Sadr’s followers stormed the palace Monday after he announced his “final” retirement from politics — a threat he has made before, during years in the public eye, but one that could have more serious consequences in the charged political climate, and with the country ruled by a caretaker government.
“You are free of me,” Sadr told his supporters in a resignation message posted Monday afternoon on Twitter.
The fallout was immediate. Sadr’s supporters, who had been holding a sit-in inside the Green Zone, where government offices and diplomatic missions are located, scaled the gates of the palace and paraded through its ornate halls, in scenes shared on social media.

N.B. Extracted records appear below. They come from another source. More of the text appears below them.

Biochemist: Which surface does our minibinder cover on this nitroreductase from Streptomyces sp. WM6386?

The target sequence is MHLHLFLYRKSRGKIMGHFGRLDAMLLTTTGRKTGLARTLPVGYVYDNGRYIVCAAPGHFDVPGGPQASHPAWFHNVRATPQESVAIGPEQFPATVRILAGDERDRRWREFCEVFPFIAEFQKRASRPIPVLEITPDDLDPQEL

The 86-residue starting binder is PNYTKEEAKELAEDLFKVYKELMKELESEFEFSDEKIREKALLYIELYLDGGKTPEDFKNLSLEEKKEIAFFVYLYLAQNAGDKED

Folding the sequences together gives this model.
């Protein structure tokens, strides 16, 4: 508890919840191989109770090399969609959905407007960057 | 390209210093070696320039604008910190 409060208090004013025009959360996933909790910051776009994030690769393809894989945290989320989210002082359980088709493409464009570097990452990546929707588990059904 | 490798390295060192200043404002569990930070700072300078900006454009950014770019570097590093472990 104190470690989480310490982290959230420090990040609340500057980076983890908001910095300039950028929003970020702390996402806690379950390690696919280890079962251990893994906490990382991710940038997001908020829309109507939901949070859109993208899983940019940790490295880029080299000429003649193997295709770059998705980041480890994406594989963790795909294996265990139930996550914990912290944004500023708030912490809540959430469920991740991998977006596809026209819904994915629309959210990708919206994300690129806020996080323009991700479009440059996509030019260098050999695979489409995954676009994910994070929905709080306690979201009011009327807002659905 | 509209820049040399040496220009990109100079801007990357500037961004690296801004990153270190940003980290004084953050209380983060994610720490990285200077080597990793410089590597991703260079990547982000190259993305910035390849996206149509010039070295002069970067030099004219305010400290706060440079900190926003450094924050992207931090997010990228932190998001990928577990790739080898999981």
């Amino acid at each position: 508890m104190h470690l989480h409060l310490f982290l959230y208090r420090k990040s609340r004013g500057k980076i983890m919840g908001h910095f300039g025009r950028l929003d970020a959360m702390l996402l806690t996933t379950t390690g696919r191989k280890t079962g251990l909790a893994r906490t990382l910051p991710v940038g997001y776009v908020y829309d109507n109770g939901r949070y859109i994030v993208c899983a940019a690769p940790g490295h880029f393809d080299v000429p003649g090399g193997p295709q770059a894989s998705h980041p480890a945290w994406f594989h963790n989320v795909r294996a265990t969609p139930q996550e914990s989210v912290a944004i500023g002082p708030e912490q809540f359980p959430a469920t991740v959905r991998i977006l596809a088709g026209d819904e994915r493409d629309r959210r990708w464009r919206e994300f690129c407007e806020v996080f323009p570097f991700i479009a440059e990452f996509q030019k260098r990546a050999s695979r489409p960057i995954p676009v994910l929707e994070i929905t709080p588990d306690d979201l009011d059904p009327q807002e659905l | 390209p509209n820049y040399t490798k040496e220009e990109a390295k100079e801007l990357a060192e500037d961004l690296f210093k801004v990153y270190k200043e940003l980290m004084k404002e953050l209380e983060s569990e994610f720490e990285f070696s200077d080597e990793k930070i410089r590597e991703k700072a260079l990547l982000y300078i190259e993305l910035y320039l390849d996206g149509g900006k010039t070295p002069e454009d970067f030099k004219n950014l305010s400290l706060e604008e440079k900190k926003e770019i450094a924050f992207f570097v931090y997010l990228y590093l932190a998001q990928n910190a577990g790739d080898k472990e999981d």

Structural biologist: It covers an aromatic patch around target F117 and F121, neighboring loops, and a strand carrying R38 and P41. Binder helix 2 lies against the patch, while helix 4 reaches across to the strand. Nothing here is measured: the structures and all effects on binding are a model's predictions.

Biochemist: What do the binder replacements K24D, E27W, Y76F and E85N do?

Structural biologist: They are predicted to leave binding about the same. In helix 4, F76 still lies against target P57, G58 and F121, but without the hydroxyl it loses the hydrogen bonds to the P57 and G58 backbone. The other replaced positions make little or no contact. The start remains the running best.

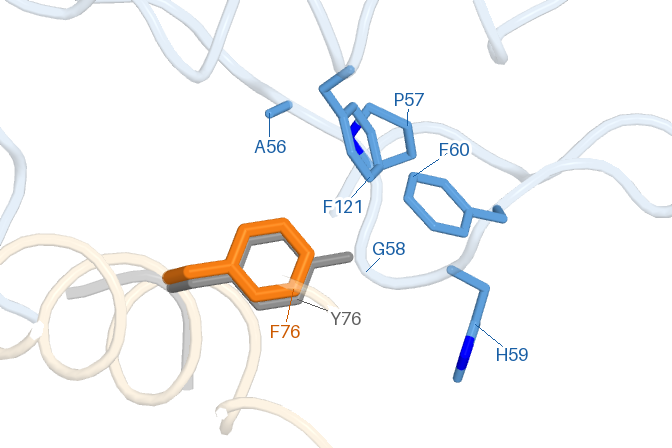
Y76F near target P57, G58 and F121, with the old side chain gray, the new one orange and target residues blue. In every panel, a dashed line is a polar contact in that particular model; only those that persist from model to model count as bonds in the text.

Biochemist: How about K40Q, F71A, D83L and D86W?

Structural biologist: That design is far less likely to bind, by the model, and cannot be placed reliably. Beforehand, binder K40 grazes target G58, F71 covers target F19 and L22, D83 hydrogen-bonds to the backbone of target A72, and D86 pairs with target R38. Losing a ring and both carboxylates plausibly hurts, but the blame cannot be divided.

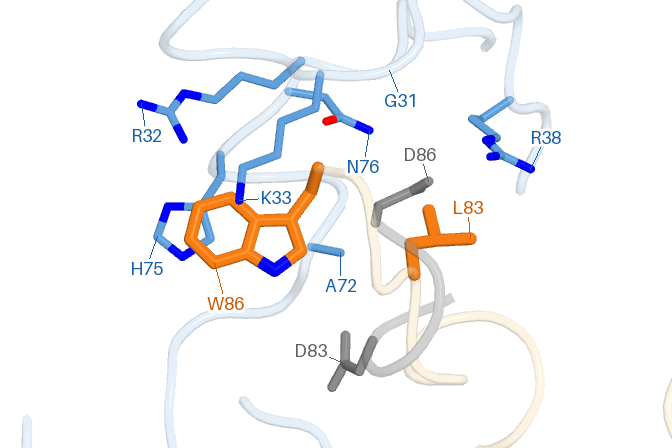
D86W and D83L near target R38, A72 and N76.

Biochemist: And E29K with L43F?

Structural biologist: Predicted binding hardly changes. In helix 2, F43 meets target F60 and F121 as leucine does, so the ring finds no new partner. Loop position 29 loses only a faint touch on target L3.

Soon afterward, sounds of live ammunition echoed in the capital, as security forces descended on the protesters.
Elsewhere in Iraq, Sadr’s supporters blocked roads and government buildings, including in Basra, to the south. The U.N. mission in Iraq called the developments an “extremely dangerous escalation” and implored protesters to withdraw from the Green Zone.

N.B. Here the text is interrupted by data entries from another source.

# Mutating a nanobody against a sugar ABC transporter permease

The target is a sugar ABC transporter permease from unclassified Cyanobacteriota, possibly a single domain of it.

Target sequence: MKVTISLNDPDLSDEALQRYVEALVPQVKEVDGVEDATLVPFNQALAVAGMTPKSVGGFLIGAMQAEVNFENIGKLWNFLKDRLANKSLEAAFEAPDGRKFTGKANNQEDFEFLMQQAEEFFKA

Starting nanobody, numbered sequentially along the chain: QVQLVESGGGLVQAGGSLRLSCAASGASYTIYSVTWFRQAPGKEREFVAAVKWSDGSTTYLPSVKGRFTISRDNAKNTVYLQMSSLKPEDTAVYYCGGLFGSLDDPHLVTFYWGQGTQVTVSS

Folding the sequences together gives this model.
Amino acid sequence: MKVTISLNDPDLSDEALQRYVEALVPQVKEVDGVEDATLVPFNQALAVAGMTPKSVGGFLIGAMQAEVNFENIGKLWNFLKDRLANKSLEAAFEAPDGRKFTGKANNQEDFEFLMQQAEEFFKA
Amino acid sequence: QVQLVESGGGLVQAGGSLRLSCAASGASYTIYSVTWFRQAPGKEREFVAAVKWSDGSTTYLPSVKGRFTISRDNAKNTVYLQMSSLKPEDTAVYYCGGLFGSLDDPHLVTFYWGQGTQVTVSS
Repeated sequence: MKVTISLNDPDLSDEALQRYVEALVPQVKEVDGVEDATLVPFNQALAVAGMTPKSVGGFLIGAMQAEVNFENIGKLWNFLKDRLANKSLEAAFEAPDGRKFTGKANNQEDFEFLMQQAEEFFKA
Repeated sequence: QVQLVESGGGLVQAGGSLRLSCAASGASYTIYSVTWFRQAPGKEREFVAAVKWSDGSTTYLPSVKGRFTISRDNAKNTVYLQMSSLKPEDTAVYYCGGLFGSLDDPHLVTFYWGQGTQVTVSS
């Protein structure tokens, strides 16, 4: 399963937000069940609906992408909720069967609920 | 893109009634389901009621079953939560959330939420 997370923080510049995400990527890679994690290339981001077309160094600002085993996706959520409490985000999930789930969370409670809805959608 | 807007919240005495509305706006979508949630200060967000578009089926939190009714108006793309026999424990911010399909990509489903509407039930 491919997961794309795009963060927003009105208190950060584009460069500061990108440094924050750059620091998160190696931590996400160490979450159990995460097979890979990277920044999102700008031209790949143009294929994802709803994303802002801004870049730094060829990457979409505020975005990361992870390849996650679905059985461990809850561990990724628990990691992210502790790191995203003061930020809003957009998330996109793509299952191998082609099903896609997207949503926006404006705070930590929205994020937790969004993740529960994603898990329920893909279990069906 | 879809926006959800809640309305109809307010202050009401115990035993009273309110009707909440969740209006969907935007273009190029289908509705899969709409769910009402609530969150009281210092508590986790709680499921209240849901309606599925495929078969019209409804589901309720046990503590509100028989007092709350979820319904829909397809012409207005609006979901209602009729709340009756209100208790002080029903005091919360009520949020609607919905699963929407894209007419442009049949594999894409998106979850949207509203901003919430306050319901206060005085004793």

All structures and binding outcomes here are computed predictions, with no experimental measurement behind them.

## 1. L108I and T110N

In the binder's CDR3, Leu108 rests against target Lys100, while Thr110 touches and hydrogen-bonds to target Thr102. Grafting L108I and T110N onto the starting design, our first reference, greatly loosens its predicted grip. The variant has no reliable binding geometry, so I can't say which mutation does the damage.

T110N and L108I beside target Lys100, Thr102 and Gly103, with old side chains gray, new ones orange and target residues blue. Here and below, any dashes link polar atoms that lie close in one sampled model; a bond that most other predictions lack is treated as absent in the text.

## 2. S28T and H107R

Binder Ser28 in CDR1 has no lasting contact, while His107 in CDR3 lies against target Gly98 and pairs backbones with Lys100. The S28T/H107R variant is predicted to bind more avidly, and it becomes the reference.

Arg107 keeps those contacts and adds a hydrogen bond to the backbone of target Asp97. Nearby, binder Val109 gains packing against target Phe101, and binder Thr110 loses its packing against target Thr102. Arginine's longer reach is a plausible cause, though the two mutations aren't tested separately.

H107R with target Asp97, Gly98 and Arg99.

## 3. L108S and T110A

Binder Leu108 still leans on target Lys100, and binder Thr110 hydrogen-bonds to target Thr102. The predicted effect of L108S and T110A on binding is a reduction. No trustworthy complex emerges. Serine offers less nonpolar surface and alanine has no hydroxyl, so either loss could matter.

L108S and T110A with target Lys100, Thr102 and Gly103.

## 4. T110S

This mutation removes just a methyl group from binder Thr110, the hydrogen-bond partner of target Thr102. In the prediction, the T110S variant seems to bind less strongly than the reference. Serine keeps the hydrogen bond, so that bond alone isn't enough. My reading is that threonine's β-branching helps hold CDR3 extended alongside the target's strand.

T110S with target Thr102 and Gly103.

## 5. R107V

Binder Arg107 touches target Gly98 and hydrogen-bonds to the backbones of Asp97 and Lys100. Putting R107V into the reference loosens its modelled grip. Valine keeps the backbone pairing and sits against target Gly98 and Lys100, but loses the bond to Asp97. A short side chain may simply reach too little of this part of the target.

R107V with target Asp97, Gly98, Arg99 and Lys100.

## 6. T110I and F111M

“Iraqis cannot be held hostage to an unpredictable and untenable situation. The very survival of the State is at stake,” the mission said in a statement.
Iraq’s political dysfunction — a feature of civic life since the U.S. invasion nearly two decades ago entrenched a sectarian, kleptocratic order — entered its latest phase in October, when Sadr won the largest number of seats in parliament but failed to form a government. After months of political paralysis, Sadr withdrew his lawmakers from the legislature in June and sent his followers to occupy the parliament.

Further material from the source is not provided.